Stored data
______
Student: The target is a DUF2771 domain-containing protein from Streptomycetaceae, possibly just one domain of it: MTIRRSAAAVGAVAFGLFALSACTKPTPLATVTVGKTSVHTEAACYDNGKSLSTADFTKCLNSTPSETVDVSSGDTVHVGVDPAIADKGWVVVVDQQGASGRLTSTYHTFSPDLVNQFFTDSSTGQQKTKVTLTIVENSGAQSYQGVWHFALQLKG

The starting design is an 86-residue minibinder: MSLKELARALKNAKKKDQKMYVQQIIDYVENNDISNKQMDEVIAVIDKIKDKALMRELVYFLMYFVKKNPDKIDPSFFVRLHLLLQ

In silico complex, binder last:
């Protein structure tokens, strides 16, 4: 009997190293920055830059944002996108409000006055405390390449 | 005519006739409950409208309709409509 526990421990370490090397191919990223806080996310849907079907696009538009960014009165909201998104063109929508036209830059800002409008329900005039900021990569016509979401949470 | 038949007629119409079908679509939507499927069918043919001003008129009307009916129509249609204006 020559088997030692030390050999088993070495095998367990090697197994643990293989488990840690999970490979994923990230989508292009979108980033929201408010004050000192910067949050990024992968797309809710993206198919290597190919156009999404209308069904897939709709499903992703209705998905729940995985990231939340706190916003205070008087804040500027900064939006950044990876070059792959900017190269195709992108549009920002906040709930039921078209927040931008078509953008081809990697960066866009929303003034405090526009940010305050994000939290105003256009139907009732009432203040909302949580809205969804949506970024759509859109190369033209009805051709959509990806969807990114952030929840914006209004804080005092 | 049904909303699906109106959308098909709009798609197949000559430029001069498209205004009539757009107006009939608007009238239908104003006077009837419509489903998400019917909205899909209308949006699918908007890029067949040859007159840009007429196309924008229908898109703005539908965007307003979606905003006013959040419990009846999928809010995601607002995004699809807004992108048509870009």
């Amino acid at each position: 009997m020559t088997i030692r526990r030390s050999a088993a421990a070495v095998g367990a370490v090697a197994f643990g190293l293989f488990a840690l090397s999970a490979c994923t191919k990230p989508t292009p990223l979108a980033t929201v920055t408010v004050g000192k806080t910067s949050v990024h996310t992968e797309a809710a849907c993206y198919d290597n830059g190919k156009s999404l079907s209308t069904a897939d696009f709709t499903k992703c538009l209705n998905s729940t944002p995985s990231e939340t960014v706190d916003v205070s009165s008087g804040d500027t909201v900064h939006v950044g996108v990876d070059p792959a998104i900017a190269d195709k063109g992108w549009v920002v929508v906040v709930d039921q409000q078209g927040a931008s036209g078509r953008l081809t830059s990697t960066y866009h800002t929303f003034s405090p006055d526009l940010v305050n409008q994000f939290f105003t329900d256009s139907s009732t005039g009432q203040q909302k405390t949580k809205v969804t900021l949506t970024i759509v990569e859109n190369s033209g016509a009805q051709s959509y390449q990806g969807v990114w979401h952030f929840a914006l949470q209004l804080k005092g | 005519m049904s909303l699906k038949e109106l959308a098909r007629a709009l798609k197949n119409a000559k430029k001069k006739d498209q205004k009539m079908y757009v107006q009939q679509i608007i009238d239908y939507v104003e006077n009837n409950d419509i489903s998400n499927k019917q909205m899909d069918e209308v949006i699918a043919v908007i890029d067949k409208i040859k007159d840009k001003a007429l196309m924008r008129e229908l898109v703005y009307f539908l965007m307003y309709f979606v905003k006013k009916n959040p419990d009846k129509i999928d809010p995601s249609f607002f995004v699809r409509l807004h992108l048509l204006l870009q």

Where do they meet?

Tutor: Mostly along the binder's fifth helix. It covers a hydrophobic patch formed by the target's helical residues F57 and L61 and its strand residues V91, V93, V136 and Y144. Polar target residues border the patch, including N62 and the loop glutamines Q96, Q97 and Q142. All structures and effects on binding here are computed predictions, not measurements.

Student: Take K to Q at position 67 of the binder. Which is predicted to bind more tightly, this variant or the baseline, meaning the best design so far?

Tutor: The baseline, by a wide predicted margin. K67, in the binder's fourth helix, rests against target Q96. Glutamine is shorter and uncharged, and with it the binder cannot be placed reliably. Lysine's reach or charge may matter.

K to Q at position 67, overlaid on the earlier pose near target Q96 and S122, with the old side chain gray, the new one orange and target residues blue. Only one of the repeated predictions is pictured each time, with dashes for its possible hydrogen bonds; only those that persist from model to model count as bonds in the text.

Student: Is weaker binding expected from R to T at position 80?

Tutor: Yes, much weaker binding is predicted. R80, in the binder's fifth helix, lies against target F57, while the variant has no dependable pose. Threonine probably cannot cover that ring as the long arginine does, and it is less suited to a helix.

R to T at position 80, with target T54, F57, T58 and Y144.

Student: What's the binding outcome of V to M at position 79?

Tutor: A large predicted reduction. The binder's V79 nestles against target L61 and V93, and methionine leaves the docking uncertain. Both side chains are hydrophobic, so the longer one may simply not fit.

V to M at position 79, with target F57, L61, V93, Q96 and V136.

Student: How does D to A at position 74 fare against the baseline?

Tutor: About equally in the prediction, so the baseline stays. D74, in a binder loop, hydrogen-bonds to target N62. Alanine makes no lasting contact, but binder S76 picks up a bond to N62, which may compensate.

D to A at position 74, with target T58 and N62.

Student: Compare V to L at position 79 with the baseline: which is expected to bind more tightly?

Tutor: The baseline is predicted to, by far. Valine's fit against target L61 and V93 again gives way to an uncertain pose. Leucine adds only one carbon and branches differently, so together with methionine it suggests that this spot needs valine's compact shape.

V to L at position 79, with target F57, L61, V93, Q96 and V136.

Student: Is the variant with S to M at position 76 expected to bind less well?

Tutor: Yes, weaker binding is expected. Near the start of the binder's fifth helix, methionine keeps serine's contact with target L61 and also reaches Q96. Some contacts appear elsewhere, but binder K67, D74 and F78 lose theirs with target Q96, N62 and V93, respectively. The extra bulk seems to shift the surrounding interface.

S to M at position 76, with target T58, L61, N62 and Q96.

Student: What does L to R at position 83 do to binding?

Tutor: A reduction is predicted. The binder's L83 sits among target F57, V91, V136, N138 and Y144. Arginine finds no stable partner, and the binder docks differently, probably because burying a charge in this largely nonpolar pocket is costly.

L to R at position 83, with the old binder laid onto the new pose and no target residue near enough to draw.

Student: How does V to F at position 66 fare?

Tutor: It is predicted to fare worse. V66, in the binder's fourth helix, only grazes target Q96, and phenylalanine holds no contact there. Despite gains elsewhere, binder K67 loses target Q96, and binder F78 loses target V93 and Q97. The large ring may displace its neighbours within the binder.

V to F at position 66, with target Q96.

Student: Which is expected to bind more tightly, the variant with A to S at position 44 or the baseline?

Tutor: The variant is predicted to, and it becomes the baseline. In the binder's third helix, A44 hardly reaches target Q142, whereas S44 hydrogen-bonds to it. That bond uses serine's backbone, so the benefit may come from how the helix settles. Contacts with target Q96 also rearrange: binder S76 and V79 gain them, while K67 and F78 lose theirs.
______
> EXERCISE REQUIREMENTS
Copy every line of the entries above in which "cannot" occurs.

> EXERCISE RESULT
Tutor: The baseline, by a wide predicted margin. K67, in the binder's fourth helix, rests against target Q96. Glutamine is shorter and uncharged, and with it the binder cannot be placed reliably. Lysine's reach or charge may matter.
Tutor: Yes, much weaker binding is predicted. R80, in the binder's fifth helix, lies against target F57, while the variant has no dependable pose. Threonine probably cannot cover that ring as the long arginine does, and it is less suited to a helix.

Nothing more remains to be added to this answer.